First Ultra-Compact Current- and Voltage-Input Analog-to-Digital Converters with Minimal Design Effort ("ADC in a day")

Fully-synthesizable Successive Approximation Register (SAR) Analog-to-Digital Converters (ADCs) suitable for low-cost integrated systems are proposed both for voltage and current input. The proposed fully-digital ADC architectures enable low-effort design, silicon area reduction, and voltage scaling down to the near-threshold region. Compared to traditional analog-intensive designs, their digital nature allows easy technology and design porting, digital-like area shrinking across CMOS technology generations, and also drastically reduced system integration effort through immersed-in-logic ADC design.

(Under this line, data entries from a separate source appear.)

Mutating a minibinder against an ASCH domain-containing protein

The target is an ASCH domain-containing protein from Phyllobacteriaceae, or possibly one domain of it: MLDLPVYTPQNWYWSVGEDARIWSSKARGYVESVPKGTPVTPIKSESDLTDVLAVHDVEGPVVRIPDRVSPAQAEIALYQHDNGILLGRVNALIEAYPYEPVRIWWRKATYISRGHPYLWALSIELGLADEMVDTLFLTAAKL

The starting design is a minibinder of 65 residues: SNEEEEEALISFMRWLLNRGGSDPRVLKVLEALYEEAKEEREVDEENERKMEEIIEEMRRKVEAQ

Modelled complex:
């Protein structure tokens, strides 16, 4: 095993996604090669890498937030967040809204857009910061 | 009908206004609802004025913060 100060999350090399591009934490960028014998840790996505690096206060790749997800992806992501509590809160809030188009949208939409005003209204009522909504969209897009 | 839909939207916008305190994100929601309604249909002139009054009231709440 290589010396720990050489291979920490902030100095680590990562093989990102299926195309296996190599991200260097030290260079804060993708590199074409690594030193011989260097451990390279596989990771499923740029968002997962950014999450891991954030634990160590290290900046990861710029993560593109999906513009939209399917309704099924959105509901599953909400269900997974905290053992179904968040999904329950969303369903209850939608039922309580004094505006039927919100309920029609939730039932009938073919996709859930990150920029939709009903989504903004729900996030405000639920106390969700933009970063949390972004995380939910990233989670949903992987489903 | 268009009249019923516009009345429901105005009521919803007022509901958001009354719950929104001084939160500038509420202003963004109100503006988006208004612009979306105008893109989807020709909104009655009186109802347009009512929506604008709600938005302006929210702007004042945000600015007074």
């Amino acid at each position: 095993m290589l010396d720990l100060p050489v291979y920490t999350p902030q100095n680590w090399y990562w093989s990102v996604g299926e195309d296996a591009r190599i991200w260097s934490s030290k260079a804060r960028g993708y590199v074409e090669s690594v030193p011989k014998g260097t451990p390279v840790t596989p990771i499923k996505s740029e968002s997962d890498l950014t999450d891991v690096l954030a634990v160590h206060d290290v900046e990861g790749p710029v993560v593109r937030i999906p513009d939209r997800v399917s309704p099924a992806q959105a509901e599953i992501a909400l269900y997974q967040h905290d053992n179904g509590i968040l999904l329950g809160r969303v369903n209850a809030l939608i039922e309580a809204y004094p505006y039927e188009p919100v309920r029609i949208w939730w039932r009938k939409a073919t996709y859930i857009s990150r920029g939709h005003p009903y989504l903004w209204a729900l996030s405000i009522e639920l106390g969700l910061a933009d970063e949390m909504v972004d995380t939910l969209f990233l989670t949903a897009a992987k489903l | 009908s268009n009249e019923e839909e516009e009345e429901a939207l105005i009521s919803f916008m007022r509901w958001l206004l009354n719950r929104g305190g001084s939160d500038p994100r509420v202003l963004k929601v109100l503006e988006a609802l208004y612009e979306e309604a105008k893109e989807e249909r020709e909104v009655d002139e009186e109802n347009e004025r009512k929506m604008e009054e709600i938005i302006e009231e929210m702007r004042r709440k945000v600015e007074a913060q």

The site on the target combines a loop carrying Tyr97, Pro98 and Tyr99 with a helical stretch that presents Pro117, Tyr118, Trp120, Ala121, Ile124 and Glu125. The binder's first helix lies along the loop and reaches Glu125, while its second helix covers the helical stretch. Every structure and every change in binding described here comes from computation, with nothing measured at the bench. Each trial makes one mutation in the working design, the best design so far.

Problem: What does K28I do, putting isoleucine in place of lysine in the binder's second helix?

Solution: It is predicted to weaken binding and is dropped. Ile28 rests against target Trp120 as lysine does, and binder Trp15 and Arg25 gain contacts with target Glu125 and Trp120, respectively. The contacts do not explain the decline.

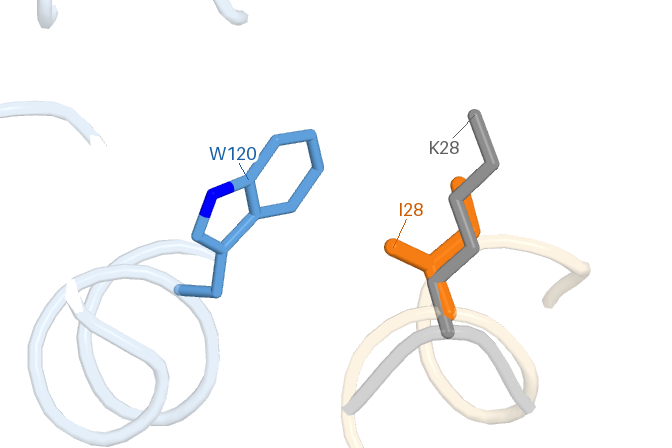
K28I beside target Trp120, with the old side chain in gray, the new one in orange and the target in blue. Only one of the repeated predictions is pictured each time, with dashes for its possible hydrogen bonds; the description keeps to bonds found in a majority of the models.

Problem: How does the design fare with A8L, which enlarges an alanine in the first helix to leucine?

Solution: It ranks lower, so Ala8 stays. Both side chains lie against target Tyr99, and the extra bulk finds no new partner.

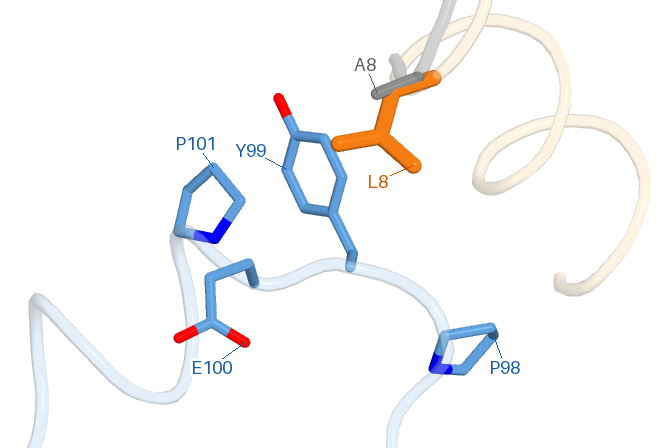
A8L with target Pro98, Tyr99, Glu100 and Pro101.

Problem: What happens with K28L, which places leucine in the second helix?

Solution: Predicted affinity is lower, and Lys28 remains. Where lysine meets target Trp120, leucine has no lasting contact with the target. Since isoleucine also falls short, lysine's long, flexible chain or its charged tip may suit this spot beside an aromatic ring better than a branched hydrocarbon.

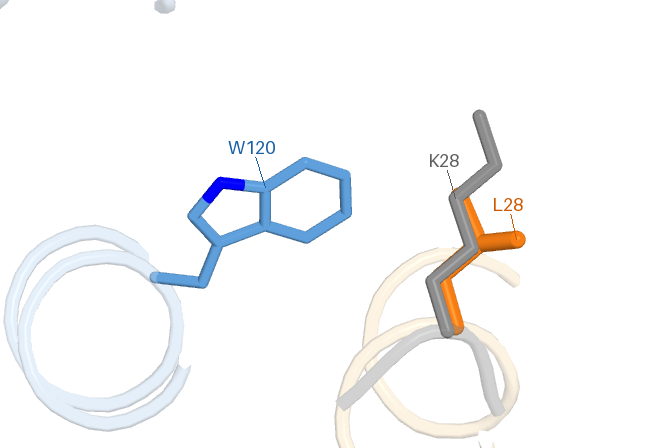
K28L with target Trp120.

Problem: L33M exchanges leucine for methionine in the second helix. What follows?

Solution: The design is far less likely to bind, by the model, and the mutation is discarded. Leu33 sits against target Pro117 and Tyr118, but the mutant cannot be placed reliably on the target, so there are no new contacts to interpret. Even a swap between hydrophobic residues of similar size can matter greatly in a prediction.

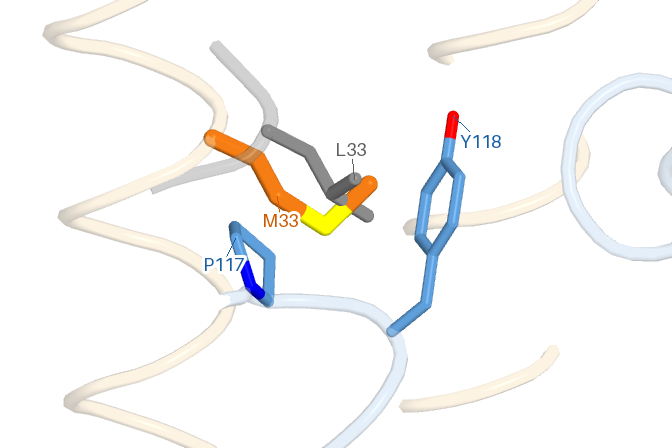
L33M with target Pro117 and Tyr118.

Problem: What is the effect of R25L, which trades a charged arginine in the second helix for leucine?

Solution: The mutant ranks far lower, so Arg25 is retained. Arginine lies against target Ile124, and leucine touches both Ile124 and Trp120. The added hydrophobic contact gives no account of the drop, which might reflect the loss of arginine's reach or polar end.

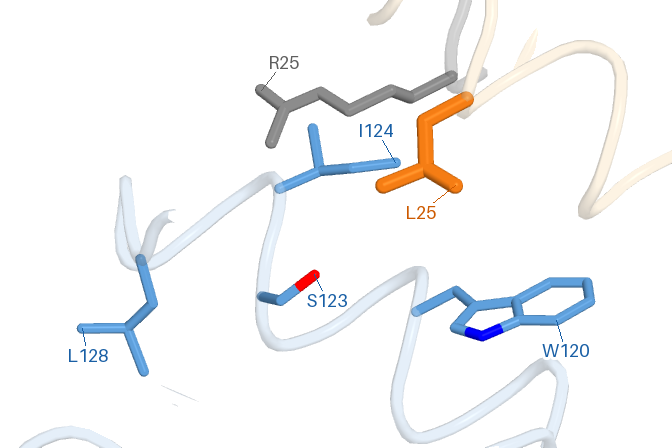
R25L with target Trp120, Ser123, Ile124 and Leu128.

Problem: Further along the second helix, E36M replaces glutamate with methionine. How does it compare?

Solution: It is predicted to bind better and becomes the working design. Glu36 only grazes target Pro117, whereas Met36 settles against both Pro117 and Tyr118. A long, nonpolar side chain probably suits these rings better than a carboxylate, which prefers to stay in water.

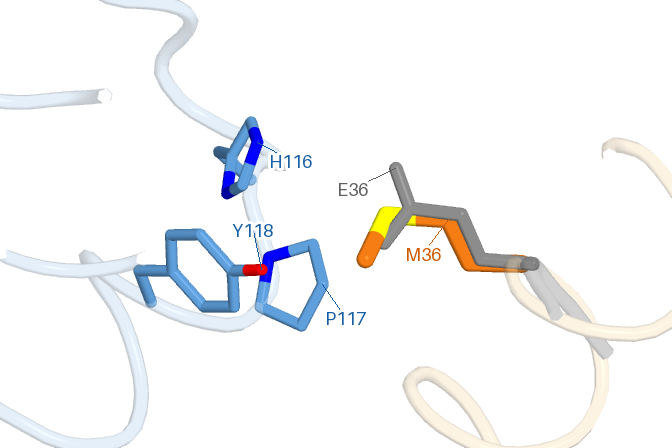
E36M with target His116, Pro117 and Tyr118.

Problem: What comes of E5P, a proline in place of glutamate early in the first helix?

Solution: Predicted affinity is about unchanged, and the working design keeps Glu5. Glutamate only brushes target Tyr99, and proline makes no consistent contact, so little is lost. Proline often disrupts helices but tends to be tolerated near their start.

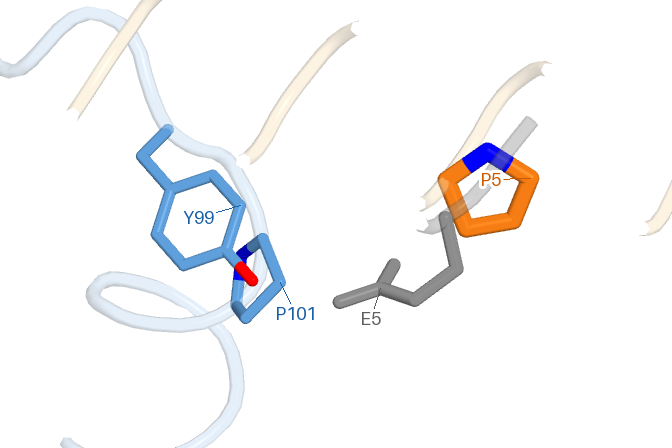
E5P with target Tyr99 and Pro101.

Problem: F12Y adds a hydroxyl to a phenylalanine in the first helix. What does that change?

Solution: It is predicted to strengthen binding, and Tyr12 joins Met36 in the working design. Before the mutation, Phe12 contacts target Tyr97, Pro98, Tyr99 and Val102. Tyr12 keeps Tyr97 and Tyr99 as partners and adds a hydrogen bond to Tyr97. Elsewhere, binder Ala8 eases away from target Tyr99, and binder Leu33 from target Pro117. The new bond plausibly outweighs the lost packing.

The voltage-input ADC architecture is demonstrated with a 40-nm testchip showing 3,000-μm2 area, 6.4-bit ENOB, 2.8kS/s sampling rate, 40.4dB SNDR, 49.7dB SFDR, and 3.1μW power at 1V. A current-input ADC is also demonstrated for direct current readout without requiring a trans-resistance stage. 40-nm testchip measurements show a 5-nA to 1-μA input range, 4,970μm² area, 6.7-bit ENOB and 2.2-kS/s sample rate, at 0.94-μW power. Compared to the state of the art, the proposed ADC architecture exhibits the highest level of design automation (standard cell), lowest area, and the unique ability to cover direct acquisition of both voltage and current inputs, suppressing the need for transresistance amplifier in current readout.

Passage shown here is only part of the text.